Problem to work on: Count every line in the entries below that contains the word "acid", and give only that number.

[Data extracted from a collection]

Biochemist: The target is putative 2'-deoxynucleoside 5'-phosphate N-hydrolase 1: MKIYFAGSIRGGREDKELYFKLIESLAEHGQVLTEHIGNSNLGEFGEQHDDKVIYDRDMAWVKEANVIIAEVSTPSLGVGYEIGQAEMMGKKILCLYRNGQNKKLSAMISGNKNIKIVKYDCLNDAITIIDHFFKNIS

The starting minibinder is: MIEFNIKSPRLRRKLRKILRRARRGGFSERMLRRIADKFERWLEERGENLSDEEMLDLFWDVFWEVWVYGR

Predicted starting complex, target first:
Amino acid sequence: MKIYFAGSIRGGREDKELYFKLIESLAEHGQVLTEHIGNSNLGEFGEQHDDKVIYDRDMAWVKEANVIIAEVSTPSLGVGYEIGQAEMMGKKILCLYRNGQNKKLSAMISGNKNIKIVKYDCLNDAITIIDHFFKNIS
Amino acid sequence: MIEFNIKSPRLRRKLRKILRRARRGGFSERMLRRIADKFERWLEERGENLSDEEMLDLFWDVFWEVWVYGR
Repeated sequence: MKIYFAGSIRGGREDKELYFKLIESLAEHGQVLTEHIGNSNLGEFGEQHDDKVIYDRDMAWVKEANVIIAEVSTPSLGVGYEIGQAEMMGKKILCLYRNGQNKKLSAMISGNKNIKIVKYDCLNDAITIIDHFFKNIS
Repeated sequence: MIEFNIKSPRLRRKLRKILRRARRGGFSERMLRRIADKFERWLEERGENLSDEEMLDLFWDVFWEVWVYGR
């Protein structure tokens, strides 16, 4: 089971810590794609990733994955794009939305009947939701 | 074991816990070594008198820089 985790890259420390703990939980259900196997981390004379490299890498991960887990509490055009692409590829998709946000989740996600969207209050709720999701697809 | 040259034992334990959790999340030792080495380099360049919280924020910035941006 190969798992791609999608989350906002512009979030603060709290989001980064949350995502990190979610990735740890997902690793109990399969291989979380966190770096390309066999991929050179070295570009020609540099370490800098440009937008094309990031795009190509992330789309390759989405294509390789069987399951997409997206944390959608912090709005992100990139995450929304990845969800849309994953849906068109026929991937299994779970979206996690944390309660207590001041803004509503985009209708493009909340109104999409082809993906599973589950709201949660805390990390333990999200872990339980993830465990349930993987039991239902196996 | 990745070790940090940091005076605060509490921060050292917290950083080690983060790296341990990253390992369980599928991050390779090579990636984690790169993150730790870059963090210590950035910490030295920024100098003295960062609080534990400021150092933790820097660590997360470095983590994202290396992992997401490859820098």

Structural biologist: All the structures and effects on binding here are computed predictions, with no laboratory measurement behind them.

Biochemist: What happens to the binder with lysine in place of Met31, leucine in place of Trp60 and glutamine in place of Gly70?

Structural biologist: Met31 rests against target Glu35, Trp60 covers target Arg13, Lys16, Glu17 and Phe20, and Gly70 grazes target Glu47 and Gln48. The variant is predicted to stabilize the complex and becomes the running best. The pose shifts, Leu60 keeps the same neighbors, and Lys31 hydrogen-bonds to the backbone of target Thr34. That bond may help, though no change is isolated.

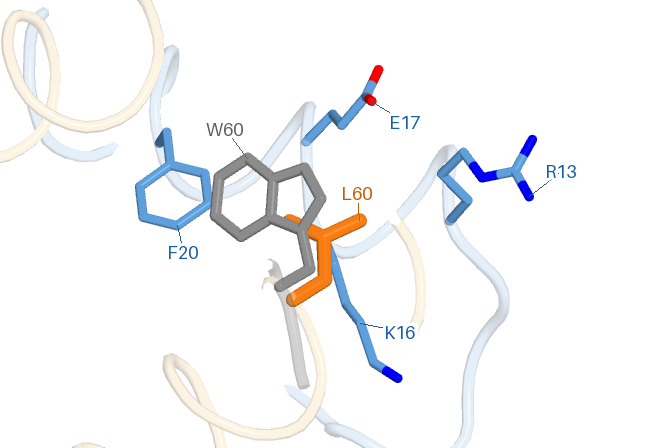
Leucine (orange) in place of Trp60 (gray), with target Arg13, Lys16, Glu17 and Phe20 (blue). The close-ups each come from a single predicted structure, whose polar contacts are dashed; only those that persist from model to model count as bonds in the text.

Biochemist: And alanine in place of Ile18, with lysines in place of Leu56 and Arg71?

Exercise result: 2